她跑得满头是汗,跑遍了学校的附近,终于在某处角落里看见一团人围住的,缩在墙角瑟瑟发抖的顾鹿深。
他的眼角发着残忍的青紫色,鼻子外挂着两条鲜红的血条,嘴角的已然干涸,成了血痂子,脸上是数不清的巴掌印。
她看过去的那一眼里,他又被几个男生狠狠的踢着肚子,疼得他闷哼一声。
劈头盖脸的耳光,像是打在她的心上。
直教她看得咬牙切齿。
中午还嘻嘻哈哈的跟她说着笑话的少年,疼得像个乞丐般护着身子,一句话都不说。
她像个猴子般,从没这么快过的,跑到他的身前,做出一副老鹰护小鸡的模样,死死的盯着那些比她高上两倍的恶人们,大着嗓音说着。
“我已经报警了!警察会来把你们抓去坐牢的!”
隐在人群里坐着的陆归舟突然笑了一声,他手里叼着烟,缓缓地从人群中走出来,轻而易举的提着何云的胸口衣领抓到跟前。
一口烟雾嬉笑的吐在她脸上,看着她呛得咳嗽,陆归舟挑了挑眉,耸了耸肩,散漫的说着。
“小村姑。
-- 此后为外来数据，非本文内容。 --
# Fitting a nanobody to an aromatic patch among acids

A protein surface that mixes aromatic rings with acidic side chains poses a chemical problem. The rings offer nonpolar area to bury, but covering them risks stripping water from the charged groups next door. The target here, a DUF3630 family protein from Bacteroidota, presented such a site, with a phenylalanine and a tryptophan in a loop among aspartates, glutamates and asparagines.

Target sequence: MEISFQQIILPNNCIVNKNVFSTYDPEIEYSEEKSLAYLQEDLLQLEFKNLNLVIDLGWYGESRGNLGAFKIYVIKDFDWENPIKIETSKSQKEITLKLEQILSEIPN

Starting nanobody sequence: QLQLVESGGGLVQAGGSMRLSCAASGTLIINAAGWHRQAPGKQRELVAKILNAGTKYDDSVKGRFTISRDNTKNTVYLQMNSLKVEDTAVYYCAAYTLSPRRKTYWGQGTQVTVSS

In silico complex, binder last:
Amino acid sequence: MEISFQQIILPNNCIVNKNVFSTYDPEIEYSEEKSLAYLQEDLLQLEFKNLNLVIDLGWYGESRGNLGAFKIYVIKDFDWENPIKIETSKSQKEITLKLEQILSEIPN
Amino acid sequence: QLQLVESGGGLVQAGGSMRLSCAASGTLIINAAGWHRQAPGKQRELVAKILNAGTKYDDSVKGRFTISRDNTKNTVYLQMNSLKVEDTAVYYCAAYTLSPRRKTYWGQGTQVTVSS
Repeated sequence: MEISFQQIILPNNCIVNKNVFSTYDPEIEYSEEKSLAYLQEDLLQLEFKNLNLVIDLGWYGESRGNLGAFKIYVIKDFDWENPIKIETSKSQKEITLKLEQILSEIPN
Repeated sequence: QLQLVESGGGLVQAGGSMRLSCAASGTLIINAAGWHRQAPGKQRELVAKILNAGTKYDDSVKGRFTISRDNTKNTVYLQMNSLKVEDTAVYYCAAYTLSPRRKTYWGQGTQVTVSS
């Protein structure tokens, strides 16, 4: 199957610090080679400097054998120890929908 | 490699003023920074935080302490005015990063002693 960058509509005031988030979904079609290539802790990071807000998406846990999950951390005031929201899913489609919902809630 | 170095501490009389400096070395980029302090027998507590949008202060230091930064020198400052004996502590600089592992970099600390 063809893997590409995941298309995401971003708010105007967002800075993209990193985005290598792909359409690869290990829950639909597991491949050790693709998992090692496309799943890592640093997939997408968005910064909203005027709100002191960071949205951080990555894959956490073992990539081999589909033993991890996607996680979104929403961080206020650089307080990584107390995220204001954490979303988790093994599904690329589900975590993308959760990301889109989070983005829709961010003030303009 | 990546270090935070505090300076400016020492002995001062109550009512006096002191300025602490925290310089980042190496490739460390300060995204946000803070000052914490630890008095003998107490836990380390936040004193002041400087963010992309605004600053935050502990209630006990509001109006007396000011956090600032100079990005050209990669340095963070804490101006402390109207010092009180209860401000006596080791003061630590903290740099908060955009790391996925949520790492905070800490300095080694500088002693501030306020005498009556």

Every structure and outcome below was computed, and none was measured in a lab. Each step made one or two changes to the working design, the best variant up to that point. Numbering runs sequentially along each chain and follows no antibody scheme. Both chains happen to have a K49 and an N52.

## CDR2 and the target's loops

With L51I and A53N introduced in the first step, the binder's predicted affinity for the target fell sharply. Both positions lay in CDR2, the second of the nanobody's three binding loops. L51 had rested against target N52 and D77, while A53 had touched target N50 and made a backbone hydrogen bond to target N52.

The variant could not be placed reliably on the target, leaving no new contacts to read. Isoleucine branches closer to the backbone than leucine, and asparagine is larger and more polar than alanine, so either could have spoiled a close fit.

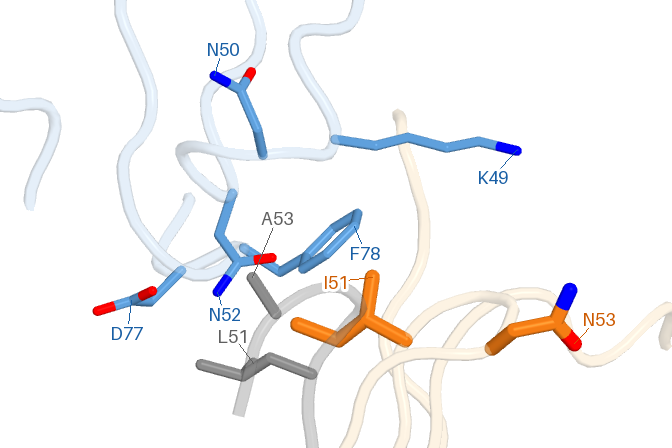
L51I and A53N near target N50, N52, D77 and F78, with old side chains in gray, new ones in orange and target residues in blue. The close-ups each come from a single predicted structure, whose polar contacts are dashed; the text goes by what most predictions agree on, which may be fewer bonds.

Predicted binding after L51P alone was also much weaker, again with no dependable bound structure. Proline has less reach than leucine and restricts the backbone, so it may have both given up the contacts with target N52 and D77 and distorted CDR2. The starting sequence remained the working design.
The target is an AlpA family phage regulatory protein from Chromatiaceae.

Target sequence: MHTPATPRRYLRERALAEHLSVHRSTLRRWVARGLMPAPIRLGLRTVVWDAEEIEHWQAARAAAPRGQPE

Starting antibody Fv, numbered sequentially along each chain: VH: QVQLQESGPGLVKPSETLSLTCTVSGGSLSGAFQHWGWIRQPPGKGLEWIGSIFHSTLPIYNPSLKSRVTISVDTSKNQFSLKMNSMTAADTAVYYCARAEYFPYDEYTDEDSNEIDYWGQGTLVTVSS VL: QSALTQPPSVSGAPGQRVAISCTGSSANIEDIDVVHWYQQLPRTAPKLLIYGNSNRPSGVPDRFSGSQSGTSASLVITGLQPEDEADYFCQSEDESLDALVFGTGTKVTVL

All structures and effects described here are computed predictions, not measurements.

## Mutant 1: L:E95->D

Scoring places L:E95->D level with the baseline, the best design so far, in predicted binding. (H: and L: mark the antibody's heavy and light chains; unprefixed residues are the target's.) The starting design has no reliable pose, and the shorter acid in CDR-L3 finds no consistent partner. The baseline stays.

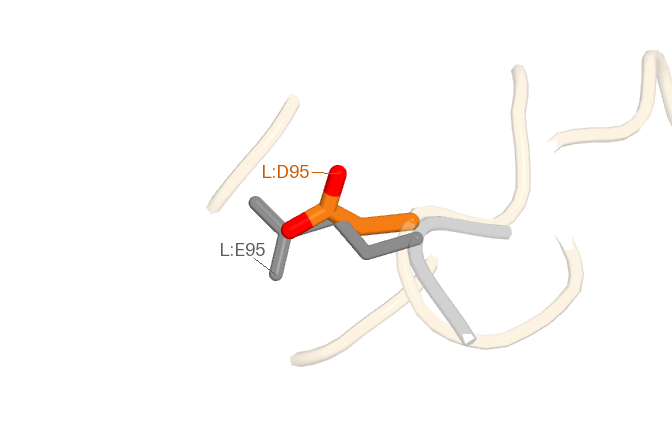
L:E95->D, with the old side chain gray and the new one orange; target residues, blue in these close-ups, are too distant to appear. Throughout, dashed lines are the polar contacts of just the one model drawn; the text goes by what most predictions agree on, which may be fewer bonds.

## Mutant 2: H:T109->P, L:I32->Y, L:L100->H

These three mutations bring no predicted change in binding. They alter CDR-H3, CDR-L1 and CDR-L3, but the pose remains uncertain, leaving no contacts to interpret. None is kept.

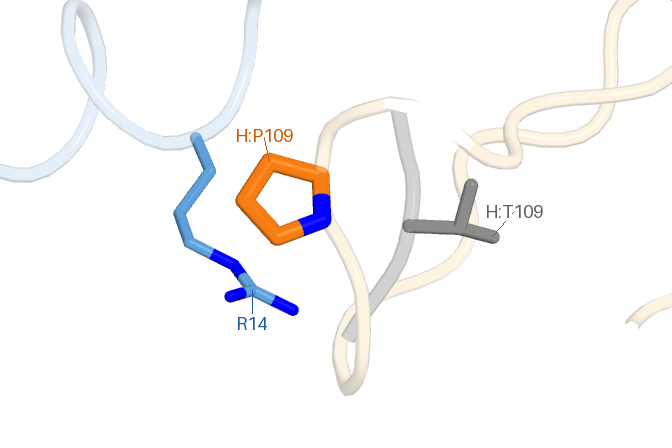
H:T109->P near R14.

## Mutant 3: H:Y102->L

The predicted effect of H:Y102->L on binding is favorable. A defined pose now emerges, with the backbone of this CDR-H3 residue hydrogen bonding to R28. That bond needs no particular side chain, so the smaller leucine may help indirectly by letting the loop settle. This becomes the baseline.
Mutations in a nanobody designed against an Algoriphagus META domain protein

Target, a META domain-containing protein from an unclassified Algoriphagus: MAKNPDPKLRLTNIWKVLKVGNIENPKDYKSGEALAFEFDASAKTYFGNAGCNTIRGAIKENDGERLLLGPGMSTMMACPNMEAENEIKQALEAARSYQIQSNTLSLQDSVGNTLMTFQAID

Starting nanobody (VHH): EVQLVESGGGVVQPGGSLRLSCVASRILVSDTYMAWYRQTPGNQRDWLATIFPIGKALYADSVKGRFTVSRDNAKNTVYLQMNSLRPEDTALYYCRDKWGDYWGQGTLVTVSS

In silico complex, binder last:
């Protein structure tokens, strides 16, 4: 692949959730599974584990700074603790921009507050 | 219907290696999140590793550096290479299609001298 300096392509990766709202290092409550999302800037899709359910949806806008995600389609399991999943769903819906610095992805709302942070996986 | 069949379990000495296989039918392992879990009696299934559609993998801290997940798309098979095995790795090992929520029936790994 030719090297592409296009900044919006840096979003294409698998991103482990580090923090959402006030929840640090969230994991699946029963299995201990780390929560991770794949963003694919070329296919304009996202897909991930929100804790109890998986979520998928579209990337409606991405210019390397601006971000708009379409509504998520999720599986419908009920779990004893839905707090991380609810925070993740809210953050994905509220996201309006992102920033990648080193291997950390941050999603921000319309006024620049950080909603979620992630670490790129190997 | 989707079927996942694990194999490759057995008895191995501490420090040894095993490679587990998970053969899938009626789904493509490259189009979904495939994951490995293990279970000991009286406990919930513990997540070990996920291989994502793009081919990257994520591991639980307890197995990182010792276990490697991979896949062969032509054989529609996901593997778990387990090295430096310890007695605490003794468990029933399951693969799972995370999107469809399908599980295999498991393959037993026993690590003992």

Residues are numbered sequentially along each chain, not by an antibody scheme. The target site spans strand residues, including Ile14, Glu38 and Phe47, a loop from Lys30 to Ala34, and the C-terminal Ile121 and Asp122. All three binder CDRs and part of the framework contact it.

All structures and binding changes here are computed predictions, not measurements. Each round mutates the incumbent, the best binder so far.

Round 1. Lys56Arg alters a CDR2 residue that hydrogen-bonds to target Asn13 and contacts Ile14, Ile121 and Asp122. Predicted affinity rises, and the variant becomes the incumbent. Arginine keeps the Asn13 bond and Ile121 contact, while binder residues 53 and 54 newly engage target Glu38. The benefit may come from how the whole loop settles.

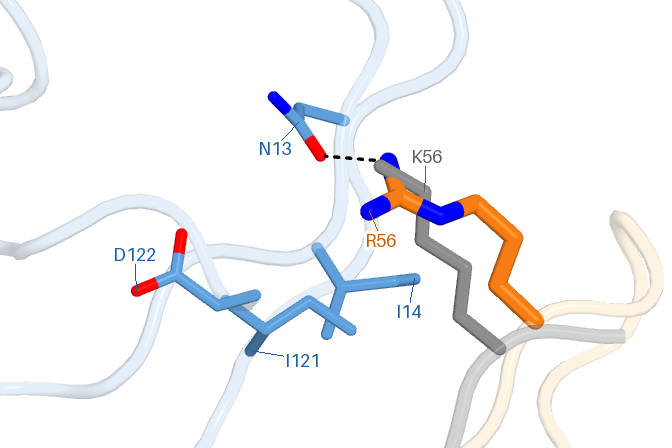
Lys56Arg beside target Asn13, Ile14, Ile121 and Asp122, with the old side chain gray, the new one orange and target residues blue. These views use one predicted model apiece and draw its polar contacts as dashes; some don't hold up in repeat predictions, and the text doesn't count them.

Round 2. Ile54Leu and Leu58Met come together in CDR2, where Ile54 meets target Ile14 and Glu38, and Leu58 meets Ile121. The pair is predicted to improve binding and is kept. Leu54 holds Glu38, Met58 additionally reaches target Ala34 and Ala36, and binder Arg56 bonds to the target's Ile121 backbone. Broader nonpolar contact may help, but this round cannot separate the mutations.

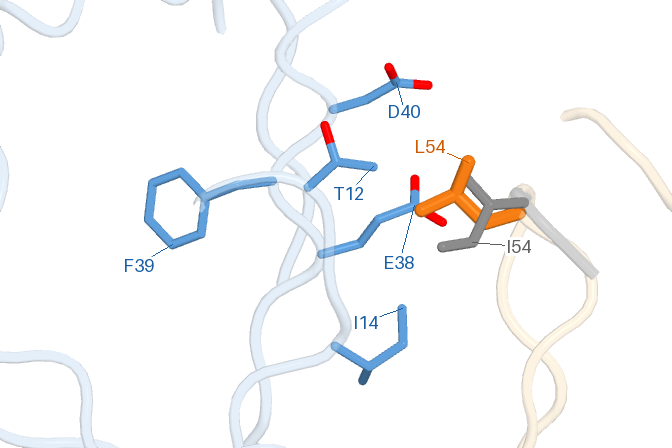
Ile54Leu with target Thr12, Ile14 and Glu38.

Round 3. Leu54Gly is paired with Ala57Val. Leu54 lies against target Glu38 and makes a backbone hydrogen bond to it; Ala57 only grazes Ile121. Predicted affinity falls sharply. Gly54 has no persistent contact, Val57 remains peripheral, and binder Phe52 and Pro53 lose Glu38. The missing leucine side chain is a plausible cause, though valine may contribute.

喜欢上一个GAY了?这么大的胆子,嗯?平时不看见我,就恨不得钻土里躲着?我还想着今天先放过你,明天再收拾你来着。”
何云捏着他的硬硬的手腕,拼命的挣脱他的束缚,一面皱着眉,大声得朝他说着。
“我们从来就没有得罪过你!你为什么要这么做!你个……你个坏人!”
她那声“坏人”一出,人群哄然大笑,陆归舟也笑出声来,何云也不理解,骂他们,他们还笑,有毛病吧。
陆归舟提着她的衣领,脸缓缓的靠近,声音靡靡的带着少年的沙哑。
他说,因为顾鹿深初一写情书给我,恶心死我了。一看见他我就全身起鸡皮疙瘩。
“而你。”他缓缓的靠近她的耳朵,沙哑的厉害。“就是想欺负你啊。”
耳朵一疼,是他用虎牙咬了一口她的耳垂。
她反射性的捂着耳朵,气愤的瞪着他,又开始扭着自己的身子挣脱。
“陆少爷,对不起,对不起,对不起……”
她的身后突然传来顾鹿深哀而悲的声音,还有头狠狠磕在地上的撞击声,很大,很响。
震得何云不由得转过身子去看,她的眸子里,永远不能忘掉那一幕。
顾鹿深跪在地上,头一下一下重重的撞在水泥地上,血花在他的额间绽开,那片地,也染上了不忍直视的红色,鲜艳得让她窒息,还有他嘴里,不甘的,含着血的道歉。
她的泪一下便出来了。
为什么?
为什么恶人在阳光下尽情的笑得灿烂,而被欺负的人却活在阴暗的角落里啊。
她狠狠的咬着他手背上的肉,用尽了力气。
却被他皱着眉扔在地上,疼得她骨头都在散架般,不知该摸哪里,哪里都疼。
陆归舟看着手背上一口鲜明的牙印,有些深的能见着血丝,他扯着嘴角摸着那凹凸不平的起伏,看向地上疼得狰狞着脸的何云,说道。
“小村姑牙口不错嘛。”
说完,他看了看左手的手表,便随意的放下。
“算你们走运咯。老头子设了他妈的的门禁,不过别舒一口气啊,我们还没完呢。”
陆归舟背过身,人们便也跟着他离开,只他走出两步,突然抬起手来,晃了晃。
他说,小村姑,我会咬回来的。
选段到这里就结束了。